* _Data to use_
━━━━━━━━━━
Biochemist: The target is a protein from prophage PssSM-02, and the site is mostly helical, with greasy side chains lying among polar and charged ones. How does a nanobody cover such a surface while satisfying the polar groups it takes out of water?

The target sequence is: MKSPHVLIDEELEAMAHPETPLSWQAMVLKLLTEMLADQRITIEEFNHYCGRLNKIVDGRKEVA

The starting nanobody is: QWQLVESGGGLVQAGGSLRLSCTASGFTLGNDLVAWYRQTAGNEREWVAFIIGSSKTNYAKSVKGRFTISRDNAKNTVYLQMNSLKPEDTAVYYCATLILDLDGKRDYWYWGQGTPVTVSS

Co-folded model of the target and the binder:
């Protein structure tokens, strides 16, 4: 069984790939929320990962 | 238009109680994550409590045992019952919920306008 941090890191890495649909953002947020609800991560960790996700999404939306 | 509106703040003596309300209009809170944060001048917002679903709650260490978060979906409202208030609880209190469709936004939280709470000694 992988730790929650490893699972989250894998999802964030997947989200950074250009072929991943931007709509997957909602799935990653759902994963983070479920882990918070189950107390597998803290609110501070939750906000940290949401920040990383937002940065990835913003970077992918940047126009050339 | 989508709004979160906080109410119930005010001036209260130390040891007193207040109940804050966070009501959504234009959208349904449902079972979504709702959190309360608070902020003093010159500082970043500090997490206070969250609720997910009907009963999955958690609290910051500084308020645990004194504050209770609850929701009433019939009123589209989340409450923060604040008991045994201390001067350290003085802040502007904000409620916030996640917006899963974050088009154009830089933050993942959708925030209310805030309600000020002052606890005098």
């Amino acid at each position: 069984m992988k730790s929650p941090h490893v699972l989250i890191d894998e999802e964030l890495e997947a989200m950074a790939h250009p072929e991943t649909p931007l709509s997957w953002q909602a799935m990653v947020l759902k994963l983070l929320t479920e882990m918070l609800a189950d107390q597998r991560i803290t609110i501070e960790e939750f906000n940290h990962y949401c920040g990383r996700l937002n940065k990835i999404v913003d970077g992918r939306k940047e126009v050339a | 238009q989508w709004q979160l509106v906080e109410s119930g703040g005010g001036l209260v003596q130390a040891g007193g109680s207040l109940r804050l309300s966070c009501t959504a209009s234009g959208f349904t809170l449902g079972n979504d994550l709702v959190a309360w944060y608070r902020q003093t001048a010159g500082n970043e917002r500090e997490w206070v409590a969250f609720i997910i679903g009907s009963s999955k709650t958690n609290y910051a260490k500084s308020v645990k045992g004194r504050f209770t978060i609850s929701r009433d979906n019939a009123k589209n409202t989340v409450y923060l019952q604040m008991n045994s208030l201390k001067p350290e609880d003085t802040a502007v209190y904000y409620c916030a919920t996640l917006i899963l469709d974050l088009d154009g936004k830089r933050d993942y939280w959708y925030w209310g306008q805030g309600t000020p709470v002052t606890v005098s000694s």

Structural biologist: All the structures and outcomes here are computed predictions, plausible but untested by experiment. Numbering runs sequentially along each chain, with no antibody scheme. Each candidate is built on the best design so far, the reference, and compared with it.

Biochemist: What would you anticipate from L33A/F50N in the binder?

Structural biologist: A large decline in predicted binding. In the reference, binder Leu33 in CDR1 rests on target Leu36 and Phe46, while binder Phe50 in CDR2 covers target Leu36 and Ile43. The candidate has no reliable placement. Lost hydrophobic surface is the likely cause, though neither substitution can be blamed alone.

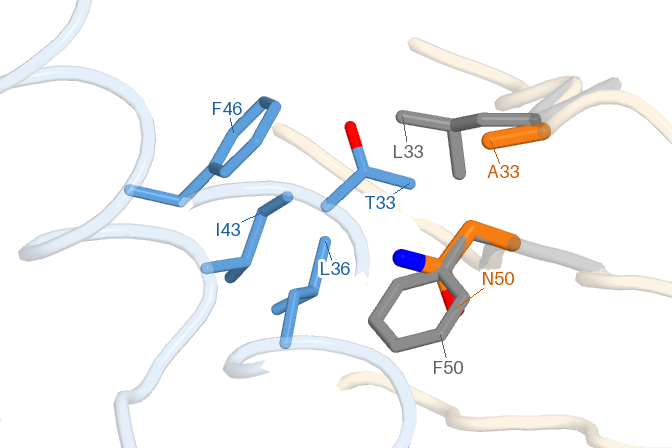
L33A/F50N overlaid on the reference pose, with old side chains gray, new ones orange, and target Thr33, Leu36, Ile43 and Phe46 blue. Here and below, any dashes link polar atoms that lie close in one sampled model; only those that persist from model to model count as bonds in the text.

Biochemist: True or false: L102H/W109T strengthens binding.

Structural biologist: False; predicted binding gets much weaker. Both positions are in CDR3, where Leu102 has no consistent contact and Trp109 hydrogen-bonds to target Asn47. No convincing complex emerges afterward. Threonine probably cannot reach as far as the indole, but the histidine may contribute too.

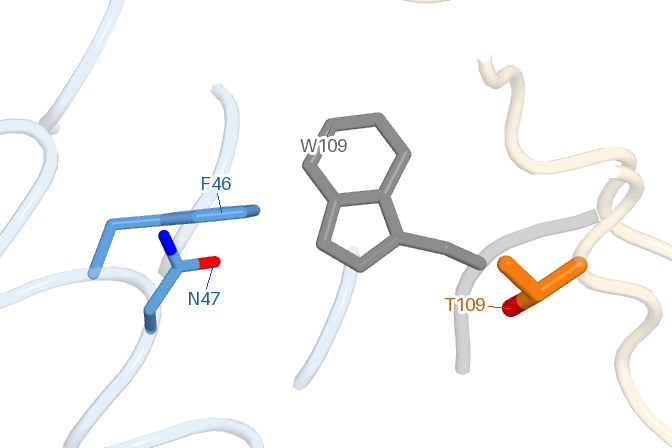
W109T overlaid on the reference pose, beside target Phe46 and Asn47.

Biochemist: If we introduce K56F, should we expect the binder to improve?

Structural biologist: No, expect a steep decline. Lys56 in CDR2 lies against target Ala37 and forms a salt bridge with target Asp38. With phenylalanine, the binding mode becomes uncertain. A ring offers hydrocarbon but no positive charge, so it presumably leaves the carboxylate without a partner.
━━━━━━━━━━
* _Task prompt_
What is needed is an exact repeat of every entry above, with the pictures left out.

* _Expected output_
Biochemist: The target is a protein from prophage PssSM-02, and the site is mostly helical, with greasy side chains lying among polar and charged ones. How does a nanobody cover such a surface while satisfying the polar groups it takes out of water?

The target sequence is: MKSPHVLIDEELEAMAHPETPLSWQAMVLKLLTEMLADQRITIEEFNHYCGRLNKIVDGRKEVA

The starting nanobody is: QWQLVESGGGLVQAGGSLRLSCTASGFTLGNDLVAWYRQTAGNEREWVAFIIGSSKTNYAKSVKGRFTISRDNAKNTVYLQMNSLKPEDTAVYYCATLILDLDGKRDYWYWGQGTPVTVSS

Co-folded model of the target and the binder:
């Protein structure tokens, strides 16, 4: 069984790939929320990962 | 238009109680994550409590045992019952919920306008 941090890191890495649909953002947020609800991560960790996700999404939306 | 509106703040003596309300209009809170944060001048917002679903709650260490978060979906409202208030609880209190469709936004939280709470000694 992988730790929650490893699972989250894998999802964030997947989200950074250009072929991943931007709509997957909602799935990653759902994963983070479920882990918070189950107390597998803290609110501070939750906000940290949401920040990383937002940065990835913003970077992918940047126009050339 | 989508709004979160906080109410119930005010001036209260130390040891007193207040109940804050966070009501959504234009959208349904449902079972979504709702959190309360608070902020003093010159500082970043500090997490206070969250609720997910009907009963999955958690609290910051500084308020645990004194504050209770609850929701009433019939009123589209989340409450923060604040008991045994201390001067350290003085802040502007904000409620916030996640917006899963974050088009154009830089933050993942959708925030209310805030309600000020002052606890005098």
């Amino acid at each position: 069984m992988k730790s929650p941090h490893v699972l989250i890191d894998e999802e964030l890495e997947a989200m950074a790939h250009p072929e991943t649909p931007l709509s997957w953002q909602a799935m990653v947020l759902k994963l983070l929320t479920e882990m918070l609800a189950d107390q597998r991560i803290t609110i501070e960790e939750f906000n940290h990962y949401c920040g990383r996700l937002n940065k990835i999404v913003d970077g992918r939306k940047e126009v050339a | 238009q989508w709004q979160l509106v906080e109410s119930g703040g005010g001036l209260v003596q130390a040891g007193g109680s207040l109940r804050l309300s966070c009501t959504a209009s234009g959208f349904t809170l449902g079972n979504d994550l709702v959190a309360w944060y608070r902020q003093t001048a010159g500082n970043e917002r500090e997490w206070v409590a969250f609720i997910i679903g009907s009963s999955k709650t958690n609290y910051a260490k500084s308020v645990k045992g004194r504050f209770t978060i609850s929701r009433d979906n019939a009123k589209n409202t989340v409450y923060l019952q604040m008991n045994s208030l201390k001067p350290e609880d003085t802040a502007v209190y904000y409620c916030a919920t996640l917006i899963l469709d974050l088009d154009g936004k830089r933050d993942y939280w959708y925030w209310g306008q805030g309600t000020p709470v002052t606890v005098s000694s």

Structural biologist: All the structures and outcomes here are computed predictions, plausible but untested by experiment. Numbering runs sequentially along each chain, with no antibody scheme. Each candidate is built on the best design so far, the reference, and compared with it.

Biochemist: What would you anticipate from L33A/F50N in the binder?

Structural biologist: A large decline in predicted binding. In the reference, binder Leu33 in CDR1 rests on target Leu36 and Phe46, while binder Phe50 in CDR2 covers target Leu36 and Ile43. The candidate has no reliable placement. Lost hydrophobic surface is the likely cause, though neither substitution can be blamed alone.

L33A/F50N overlaid on the reference pose, with old side chains gray, new ones orange, and target Thr33, Leu36, Ile43 and Phe46 blue. Here and below, any dashes link polar atoms that lie close in one sampled model; only those that persist from model to model count as bonds in the text.

Biochemist: True or false: L102H/W109T strengthens binding.

Structural biologist: False; predicted binding gets much weaker. Both positions are in CDR3, where Leu102 has no consistent contact and Trp109 hydrogen-bonds to target Asn47. No convincing complex emerges afterward. Threonine probably cannot reach as far as the indole, but the histidine may contribute too.

W109T overlaid on the reference pose, beside target Phe46 and Asn47.

Biochemist: If we introduce K56F, should we expect the binder to improve?

Structural biologist: No, expect a steep decline. Lys56 in CDR2 lies against target Ala37 and forms a salt bridge with target Asp38. With phenylalanine, the binding mode becomes uncertain. A ring offers hydrocarbon but no positive charge, so it presumably leaves the carboxylate without a partner.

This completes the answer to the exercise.